> _WHAT YOU SHOULD DO_
Every record that follows should be written out again without any change.

> _MATERIAL TO PROCESS_
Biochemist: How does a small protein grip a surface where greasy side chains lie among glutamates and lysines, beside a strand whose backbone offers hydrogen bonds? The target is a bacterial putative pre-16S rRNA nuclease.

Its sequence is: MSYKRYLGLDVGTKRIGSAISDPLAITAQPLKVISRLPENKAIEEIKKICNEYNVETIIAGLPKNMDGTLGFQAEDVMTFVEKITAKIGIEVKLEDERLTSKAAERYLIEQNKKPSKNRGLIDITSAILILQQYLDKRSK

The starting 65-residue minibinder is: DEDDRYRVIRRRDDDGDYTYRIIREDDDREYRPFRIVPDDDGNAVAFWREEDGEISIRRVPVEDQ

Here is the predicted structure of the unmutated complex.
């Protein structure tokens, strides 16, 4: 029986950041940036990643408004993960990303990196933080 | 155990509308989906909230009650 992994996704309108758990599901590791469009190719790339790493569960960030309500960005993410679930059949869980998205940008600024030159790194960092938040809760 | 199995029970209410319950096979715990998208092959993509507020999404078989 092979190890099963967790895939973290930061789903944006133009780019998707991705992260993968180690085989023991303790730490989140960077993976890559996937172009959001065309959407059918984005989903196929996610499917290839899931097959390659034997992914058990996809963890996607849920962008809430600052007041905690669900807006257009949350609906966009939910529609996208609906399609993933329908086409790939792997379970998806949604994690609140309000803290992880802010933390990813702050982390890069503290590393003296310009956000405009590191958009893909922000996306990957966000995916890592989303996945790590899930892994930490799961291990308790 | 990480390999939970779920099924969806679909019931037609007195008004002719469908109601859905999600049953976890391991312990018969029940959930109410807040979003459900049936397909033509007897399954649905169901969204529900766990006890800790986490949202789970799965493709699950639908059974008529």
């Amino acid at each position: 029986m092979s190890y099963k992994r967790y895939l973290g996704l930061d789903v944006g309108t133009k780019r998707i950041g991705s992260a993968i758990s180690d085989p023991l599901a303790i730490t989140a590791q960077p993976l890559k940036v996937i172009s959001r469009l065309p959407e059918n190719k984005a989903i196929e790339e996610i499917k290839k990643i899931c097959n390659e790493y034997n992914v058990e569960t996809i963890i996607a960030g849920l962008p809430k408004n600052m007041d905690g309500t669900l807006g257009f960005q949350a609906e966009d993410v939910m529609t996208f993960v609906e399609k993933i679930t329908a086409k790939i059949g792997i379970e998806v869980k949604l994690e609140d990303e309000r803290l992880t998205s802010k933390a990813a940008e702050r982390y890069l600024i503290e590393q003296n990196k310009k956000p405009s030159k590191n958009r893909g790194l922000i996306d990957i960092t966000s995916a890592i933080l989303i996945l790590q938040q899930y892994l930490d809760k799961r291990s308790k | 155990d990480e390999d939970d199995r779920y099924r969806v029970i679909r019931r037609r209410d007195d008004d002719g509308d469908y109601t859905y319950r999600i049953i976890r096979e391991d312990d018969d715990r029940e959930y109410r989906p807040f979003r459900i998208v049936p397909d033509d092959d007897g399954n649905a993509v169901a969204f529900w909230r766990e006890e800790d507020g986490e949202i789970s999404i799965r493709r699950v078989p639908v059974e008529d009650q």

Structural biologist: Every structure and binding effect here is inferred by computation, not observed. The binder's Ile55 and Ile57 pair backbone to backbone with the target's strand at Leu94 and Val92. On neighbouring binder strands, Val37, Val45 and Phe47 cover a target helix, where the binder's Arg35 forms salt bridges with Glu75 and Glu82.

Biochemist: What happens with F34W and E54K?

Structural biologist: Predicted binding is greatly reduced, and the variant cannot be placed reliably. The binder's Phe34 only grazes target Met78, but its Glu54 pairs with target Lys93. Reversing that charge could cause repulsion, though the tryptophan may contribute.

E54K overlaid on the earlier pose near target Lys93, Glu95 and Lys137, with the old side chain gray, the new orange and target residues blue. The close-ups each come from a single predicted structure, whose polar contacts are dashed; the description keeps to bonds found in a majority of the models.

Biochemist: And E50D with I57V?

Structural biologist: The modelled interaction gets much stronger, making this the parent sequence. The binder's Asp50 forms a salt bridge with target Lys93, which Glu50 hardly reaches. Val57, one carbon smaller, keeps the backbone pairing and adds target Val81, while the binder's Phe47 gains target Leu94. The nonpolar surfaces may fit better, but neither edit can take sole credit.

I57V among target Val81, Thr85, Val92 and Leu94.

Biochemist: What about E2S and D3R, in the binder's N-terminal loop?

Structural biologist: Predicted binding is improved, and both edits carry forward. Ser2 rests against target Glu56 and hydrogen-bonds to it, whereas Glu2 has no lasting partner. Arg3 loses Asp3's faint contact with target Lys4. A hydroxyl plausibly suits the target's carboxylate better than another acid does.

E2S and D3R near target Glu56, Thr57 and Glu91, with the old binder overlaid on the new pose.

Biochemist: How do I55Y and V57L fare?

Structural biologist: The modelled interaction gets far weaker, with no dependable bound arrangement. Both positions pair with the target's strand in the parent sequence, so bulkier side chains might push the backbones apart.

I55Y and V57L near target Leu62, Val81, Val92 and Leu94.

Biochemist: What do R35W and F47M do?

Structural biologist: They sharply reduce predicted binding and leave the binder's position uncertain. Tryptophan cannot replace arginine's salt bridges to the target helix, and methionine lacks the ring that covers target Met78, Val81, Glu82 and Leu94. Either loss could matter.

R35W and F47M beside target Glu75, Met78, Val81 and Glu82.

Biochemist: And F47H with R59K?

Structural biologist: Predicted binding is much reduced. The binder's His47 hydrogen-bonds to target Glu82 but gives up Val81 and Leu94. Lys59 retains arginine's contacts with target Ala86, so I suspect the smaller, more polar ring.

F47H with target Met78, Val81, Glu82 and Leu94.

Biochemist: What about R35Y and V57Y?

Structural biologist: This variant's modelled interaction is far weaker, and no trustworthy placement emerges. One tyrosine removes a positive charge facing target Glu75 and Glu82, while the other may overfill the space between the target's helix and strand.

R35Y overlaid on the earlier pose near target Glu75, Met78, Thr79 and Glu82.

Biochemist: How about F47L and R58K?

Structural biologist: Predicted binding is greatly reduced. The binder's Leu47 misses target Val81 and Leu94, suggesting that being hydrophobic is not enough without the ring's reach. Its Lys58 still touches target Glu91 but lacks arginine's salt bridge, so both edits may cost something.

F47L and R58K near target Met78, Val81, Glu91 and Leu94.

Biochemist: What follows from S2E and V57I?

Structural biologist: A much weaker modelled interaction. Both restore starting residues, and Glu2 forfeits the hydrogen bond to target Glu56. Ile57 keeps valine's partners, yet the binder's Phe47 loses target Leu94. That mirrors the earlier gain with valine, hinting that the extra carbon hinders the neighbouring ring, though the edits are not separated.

> _RESULT FOR THIS TASK_
Biochemist: How does a small protein grip a surface where greasy side chains lie among glutamates and lysines, beside a strand whose backbone offers hydrogen bonds? The target is a bacterial putative pre-16S rRNA nuclease.

Its sequence is: MSYKRYLGLDVGTKRIGSAISDPLAITAQPLKVISRLPENKAIEEIKKICNEYNVETIIAGLPKNMDGTLGFQAEDVMTFVEKITAKIGIEVKLEDERLTSKAAERYLIEQNKKPSKNRGLIDITSAILILQQYLDKRSK

The starting 65-residue minibinder is: DEDDRYRVIRRRDDDGDYTYRIIREDDDREYRPFRIVPDDDGNAVAFWREEDGEISIRRVPVEDQ

Here is the predicted structure of the unmutated complex.
């Protein structure tokens, strides 16, 4: 029986950041940036990643408004993960990303990196933080 | 155990509308989906909230009650 992994996704309108758990599901590791469009190719790339790493569960960030309500960005993410679930059949869980998205940008600024030159790194960092938040809760 | 199995029970209410319950096979715990998208092959993509507020999404078989 092979190890099963967790895939973290930061789903944006133009780019998707991705992260993968180690085989023991303790730490989140960077993976890559996937172009959001065309959407059918984005989903196929996610499917290839899931097959390659034997992914058990996809963890996607849920962008809430600052007041905690669900807006257009949350609906966009939910529609996208609906399609993933329908086409790939792997379970998806949604994690609140309000803290992880802010933390990813702050982390890069503290590393003296310009956000405009590191958009893909922000996306990957966000995916890592989303996945790590899930892994930490799961291990308790 | 990480390999939970779920099924969806679909019931037609007195008004002719469908109601859905999600049953976890391991312990018969029940959930109410807040979003459900049936397909033509007897399954649905169901969204529900766990006890800790986490949202789970799965493709699950639908059974008529």
């Amino acid at each position: 029986m092979s190890y099963k992994r967790y895939l973290g996704l930061d789903v944006g309108t133009k780019r998707i950041g991705s992260a993968i758990s180690d085989p023991l599901a303790i730490t989140a590791q960077p993976l890559k940036v996937i172009s959001r469009l065309p959407e059918n190719k984005a989903i196929e790339e996610i499917k290839k990643i899931c097959n390659e790493y034997n992914v058990e569960t996809i963890i996607a960030g849920l962008p809430k408004n600052m007041d905690g309500t669900l807006g257009f960005q949350a609906e966009d993410v939910m529609t996208f993960v609906e399609k993933i679930t329908a086409k790939i059949g792997i379970e998806v869980k949604l994690e609140d990303e309000r803290l992880t998205s802010k933390a990813a940008e702050r982390y890069l600024i503290e590393q003296n990196k310009k956000p405009s030159k590191n958009r893909g790194l922000i996306d990957i960092t966000s995916a890592i933080l989303i996945l790590q938040q899930y892994l930490d809760k799961r291990s308790k | 155990d990480e390999d939970d199995r779920y099924r969806v029970i679909r019931r037609r209410d007195d008004d002719g509308d469908y109601t859905y319950r999600i049953i976890r096979e391991d312990d018969d715990r029940e959930y109410r989906p807040f979003r459900i998208v049936p397909d033509d092959d007897g399954n649905a993509v169901a969204f529900w909230r766990e006890e800790d507020g986490e949202i789970s999404i799965r493709r699950v078989p639908v059974e008529d009650q």

Structural biologist: Every structure and binding effect here is inferred by computation, not observed. The binder's Ile55 and Ile57 pair backbone to backbone with the target's strand at Leu94 and Val92. On neighbouring binder strands, Val37, Val45 and Phe47 cover a target helix, where the binder's Arg35 forms salt bridges with Glu75 and Glu82.

Biochemist: What happens with F34W and E54K?

Structural biologist: Predicted binding is greatly reduced, and the variant cannot be placed reliably. The binder's Phe34 only grazes target Met78, but its Glu54 pairs with target Lys93. Reversing that charge could cause repulsion, though the tryptophan may contribute.

E54K overlaid on the earlier pose near target Lys93, Glu95 and Lys137, with the old side chain gray, the new orange and target residues blue. The close-ups each come from a single predicted structure, whose polar contacts are dashed; the description keeps to bonds found in a majority of the models.

Biochemist: And E50D with I57V?

Structural biologist: The modelled interaction gets much stronger, making this the parent sequence. The binder's Asp50 forms a salt bridge with target Lys93, which Glu50 hardly reaches. Val57, one carbon smaller, keeps the backbone pairing and adds target Val81, while the binder's Phe47 gains target Leu94. The nonpolar surfaces may fit better, but neither edit can take sole credit.

I57V among target Val81, Thr85, Val92 and Leu94.

Biochemist: What about E2S and D3R, in the binder's N-terminal loop?

Structural biologist: Predicted binding is improved, and both edits carry forward. Ser2 rests against target Glu56 and hydrogen-bonds to it, whereas Glu2 has no lasting partner. Arg3 loses Asp3's faint contact with target Lys4. A hydroxyl plausibly suits the target's carboxylate better than another acid does.

E2S and D3R near target Glu56, Thr57 and Glu91, with the old binder overlaid on the new pose.

Biochemist: How do I55Y and V57L fare?

Structural biologist: The modelled interaction gets far weaker, with no dependable bound arrangement. Both positions pair with the target's strand in the parent sequence, so bulkier side chains might push the backbones apart.

I55Y and V57L near target Leu62, Val81, Val92 and Leu94.

Biochemist: What do R35W and F47M do?

Structural biologist: They sharply reduce predicted binding and leave the binder's position uncertain. Tryptophan cannot replace arginine's salt bridges to the target helix, and methionine lacks the ring that covers target Met78, Val81, Glu82 and Leu94. Either loss could matter.

R35W and F47M beside target Glu75, Met78, Val81 and Glu82.

Biochemist: And F47H with R59K?

Structural biologist: Predicted binding is much reduced. The binder's His47 hydrogen-bonds to target Glu82 but gives up Val81 and Leu94. Lys59 retains arginine's contacts with target Ala86, so I suspect the smaller, more polar ring.

F47H with target Met78, Val81, Glu82 and Leu94.

Biochemist: What about R35Y and V57Y?

Structural biologist: This variant's modelled interaction is far weaker, and no trustworthy placement emerges. One tyrosine removes a positive charge facing target Glu75 and Glu82, while the other may overfill the space between the target's helix and strand.

R35Y overlaid on the earlier pose near target Glu75, Met78, Thr79 and Glu82.

Biochemist: How about F47L and R58K?

Structural biologist: Predicted binding is greatly reduced. The binder's Leu47 misses target Val81 and Leu94, suggesting that being hydrophobic is not enough without the ring's reach. Its Lys58 still touches target Glu91 but lacks arginine's salt bridge, so both edits may cost something.

F47L and R58K near target Met78, Val81, Glu91 and Leu94.

Biochemist: What follows from S2E and V57I?

Structural biologist: A much weaker modelled interaction. Both restore starting residues, and Glu2 forfeits the hydrogen bond to target Glu56. Ile57 keeps valine's partners, yet the binder's Phe47 loses target Leu94. That mirrors the earlier gain with valine, hinting that the extra carbon hinders the neighbouring ring, though the edits are not separated.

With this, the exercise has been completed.